In January 2006 she commanded the newly created 5. Intelligence and Reconnaissance Battalion of the Slovenian Armed Forces, becoming the first female commander of a battalion of the Slovenian Armed Forces. In May 2009, she became head of personnel of the General Staff of the Slovenian Army before a six-month deployment to Kosovo as part of Kosovo Force, commencing in June of the same year.

She was promoted to the rank of Major General by President, Borut Pahor, on 23 November 2018 at the Presidential Palace.

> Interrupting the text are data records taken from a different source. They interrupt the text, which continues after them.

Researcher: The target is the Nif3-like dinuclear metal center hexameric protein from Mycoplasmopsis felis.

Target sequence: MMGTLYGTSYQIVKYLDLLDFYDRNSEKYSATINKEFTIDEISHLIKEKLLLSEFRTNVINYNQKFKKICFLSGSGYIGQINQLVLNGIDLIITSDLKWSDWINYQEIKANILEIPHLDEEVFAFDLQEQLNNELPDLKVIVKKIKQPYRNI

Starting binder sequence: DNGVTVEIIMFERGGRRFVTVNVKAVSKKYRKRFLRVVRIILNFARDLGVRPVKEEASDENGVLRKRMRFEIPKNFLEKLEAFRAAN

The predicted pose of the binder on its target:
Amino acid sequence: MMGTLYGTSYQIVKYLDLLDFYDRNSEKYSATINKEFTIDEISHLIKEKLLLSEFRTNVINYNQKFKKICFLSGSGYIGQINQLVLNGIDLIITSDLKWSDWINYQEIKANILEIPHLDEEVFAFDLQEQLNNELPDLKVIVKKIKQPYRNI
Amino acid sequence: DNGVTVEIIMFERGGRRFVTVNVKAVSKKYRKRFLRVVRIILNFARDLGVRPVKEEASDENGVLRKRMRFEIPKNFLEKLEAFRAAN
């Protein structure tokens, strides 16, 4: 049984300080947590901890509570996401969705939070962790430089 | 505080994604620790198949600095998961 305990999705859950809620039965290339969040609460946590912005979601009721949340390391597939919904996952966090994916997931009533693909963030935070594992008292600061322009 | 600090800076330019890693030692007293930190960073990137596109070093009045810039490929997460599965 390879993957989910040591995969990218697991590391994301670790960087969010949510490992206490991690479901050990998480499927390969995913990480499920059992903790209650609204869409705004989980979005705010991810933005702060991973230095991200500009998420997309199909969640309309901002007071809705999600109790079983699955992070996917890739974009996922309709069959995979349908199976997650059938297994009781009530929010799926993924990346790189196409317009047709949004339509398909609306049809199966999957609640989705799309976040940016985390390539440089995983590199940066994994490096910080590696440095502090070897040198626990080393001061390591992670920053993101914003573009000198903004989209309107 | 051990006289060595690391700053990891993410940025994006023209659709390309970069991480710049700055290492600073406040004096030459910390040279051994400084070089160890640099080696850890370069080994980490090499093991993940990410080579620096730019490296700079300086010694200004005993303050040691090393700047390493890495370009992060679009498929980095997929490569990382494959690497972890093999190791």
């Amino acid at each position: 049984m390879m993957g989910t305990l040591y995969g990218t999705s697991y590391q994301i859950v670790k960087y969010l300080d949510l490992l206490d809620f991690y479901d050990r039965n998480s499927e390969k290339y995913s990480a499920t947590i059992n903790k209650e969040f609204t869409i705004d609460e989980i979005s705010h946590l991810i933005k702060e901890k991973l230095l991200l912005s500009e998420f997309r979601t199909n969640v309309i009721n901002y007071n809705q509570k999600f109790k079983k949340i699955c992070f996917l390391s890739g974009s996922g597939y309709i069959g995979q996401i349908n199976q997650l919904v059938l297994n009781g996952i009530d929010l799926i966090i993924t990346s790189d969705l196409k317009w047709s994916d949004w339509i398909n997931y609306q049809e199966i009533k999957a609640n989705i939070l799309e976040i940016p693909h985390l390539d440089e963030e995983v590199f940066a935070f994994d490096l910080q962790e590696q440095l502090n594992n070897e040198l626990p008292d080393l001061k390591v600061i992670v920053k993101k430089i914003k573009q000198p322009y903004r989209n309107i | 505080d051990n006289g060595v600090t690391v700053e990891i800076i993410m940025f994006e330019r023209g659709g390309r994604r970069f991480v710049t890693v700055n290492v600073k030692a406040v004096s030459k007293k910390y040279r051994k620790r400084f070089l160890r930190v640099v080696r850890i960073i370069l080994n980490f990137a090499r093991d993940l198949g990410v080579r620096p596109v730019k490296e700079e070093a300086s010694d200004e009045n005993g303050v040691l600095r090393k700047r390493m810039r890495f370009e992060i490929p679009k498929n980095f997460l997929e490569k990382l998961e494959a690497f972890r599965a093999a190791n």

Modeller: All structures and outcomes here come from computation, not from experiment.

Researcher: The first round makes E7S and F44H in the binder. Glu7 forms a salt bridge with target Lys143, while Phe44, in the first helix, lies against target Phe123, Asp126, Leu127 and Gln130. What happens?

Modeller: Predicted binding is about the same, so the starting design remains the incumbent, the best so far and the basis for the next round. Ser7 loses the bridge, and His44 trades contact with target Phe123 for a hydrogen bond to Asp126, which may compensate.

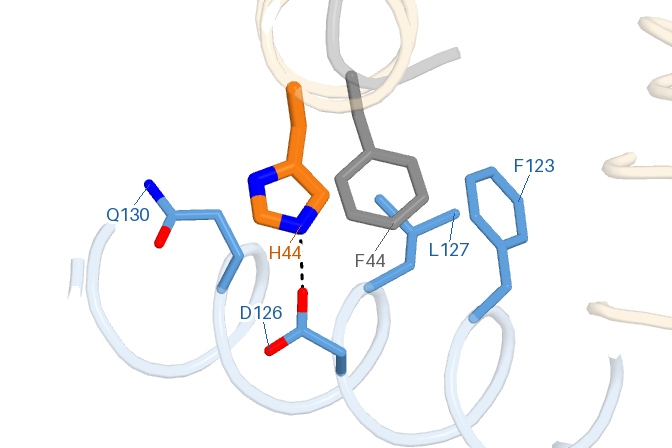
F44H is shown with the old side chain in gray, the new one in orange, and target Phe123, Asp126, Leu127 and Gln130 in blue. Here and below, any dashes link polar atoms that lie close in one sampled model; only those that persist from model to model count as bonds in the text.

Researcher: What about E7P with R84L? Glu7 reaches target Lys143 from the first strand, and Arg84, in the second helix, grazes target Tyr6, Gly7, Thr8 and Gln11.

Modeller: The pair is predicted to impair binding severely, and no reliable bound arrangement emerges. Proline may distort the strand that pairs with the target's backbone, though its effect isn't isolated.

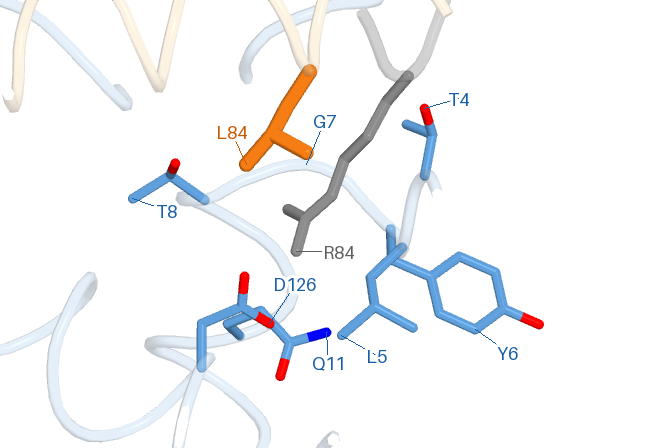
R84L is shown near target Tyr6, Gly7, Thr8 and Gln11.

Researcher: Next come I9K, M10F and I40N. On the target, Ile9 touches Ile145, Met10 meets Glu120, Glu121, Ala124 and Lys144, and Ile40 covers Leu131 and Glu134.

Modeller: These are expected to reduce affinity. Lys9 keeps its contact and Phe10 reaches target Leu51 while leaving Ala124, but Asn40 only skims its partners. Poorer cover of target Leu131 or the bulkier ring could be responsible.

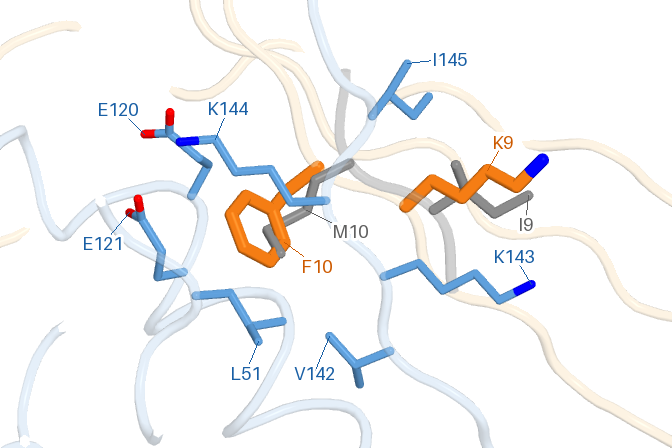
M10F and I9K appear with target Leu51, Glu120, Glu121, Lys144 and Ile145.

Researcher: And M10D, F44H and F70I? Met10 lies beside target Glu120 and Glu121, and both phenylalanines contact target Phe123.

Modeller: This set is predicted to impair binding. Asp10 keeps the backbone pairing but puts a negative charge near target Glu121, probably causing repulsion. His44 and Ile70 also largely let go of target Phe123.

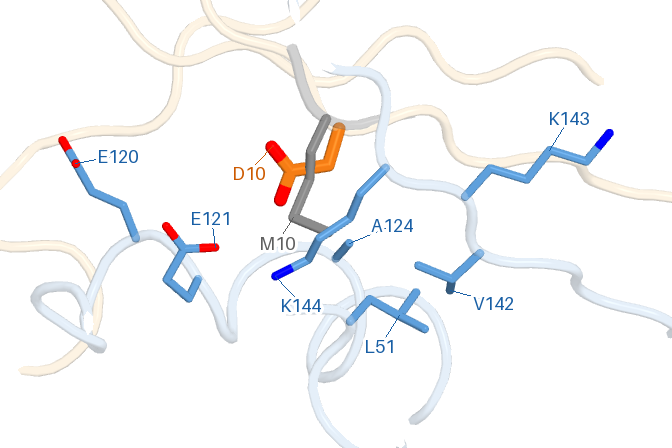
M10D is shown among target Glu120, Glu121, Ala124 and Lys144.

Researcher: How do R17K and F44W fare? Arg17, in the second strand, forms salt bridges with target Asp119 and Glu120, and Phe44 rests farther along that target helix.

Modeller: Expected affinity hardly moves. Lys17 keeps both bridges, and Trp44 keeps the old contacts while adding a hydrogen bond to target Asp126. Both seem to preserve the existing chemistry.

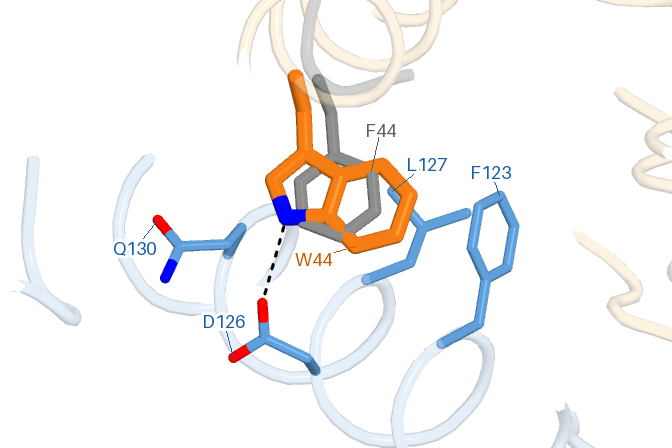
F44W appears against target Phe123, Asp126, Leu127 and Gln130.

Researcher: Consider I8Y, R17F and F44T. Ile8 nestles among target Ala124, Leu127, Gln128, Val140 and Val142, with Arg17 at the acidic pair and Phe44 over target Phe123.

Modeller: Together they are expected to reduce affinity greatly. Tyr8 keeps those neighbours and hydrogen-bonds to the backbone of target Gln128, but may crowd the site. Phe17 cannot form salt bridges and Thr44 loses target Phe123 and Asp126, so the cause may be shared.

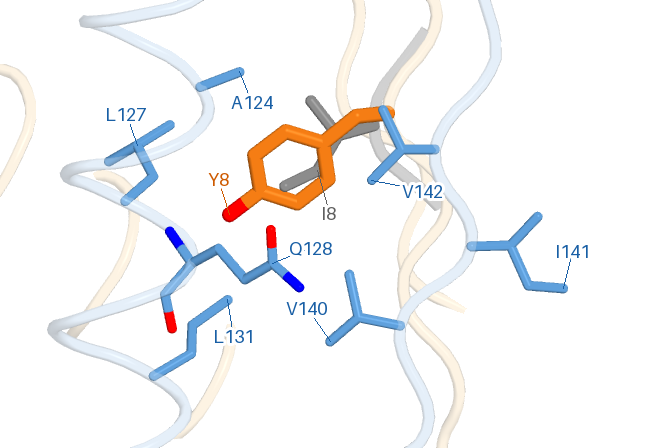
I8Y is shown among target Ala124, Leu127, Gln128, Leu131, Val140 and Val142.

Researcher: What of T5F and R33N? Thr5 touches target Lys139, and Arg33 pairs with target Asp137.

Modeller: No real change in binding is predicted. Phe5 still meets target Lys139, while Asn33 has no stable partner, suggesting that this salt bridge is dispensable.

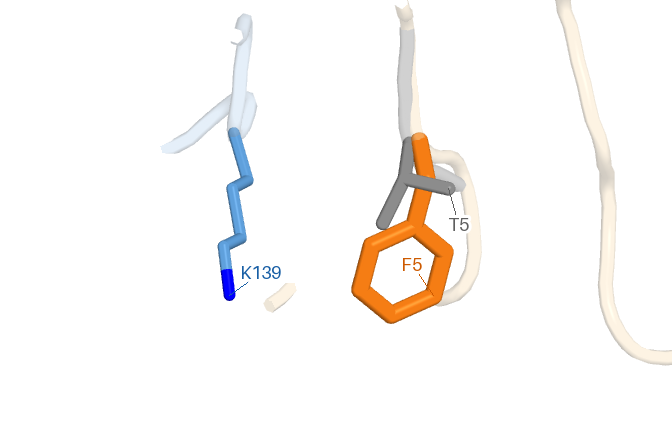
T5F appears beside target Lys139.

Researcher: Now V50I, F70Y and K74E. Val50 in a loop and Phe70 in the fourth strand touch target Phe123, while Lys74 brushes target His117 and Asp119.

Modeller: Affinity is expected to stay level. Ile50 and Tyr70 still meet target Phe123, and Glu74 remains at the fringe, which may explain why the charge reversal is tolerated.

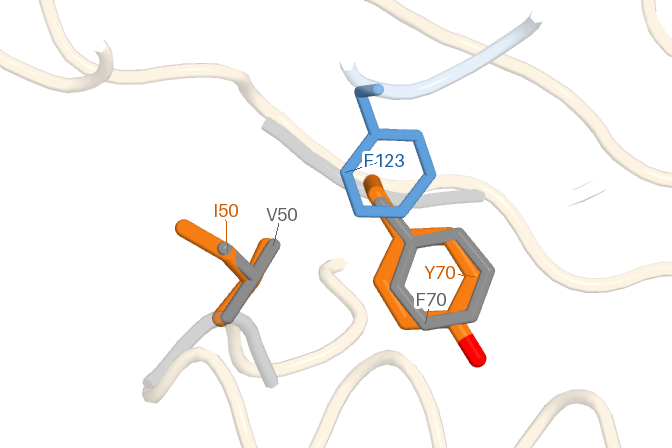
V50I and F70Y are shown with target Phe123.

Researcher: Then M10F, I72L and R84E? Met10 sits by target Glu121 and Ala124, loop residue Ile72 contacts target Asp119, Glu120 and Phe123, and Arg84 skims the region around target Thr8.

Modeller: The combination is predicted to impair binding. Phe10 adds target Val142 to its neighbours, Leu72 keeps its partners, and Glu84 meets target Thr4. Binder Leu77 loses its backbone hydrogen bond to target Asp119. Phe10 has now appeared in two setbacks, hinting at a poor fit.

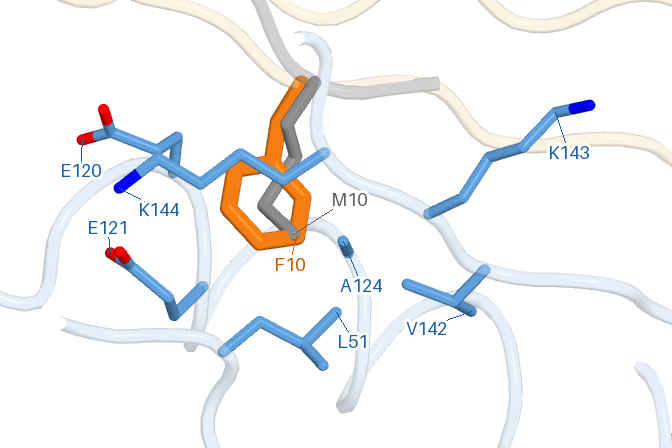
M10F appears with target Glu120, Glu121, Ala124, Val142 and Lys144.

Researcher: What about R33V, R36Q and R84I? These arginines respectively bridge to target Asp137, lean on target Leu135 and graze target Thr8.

Later that year, she became Chief of the General Staff, which made her the first woman to hold that position in Slovenia and in NATO. She was replaced by Robert Glavaš.

==Education==
Ermenc graduated from the Royal College of Defence Studies in London and went on to complete a master's degree in International Studies at London's King's College.

==Private life==
Ermenc is a mother of three. She is a volunteer with Malteška pomoč Slovenija (Maltese Help of Slovenia), a national chapter of Malteser International, an international non-governmental aid agency for humanitarian aid of the Sovereign Military Order of Malta.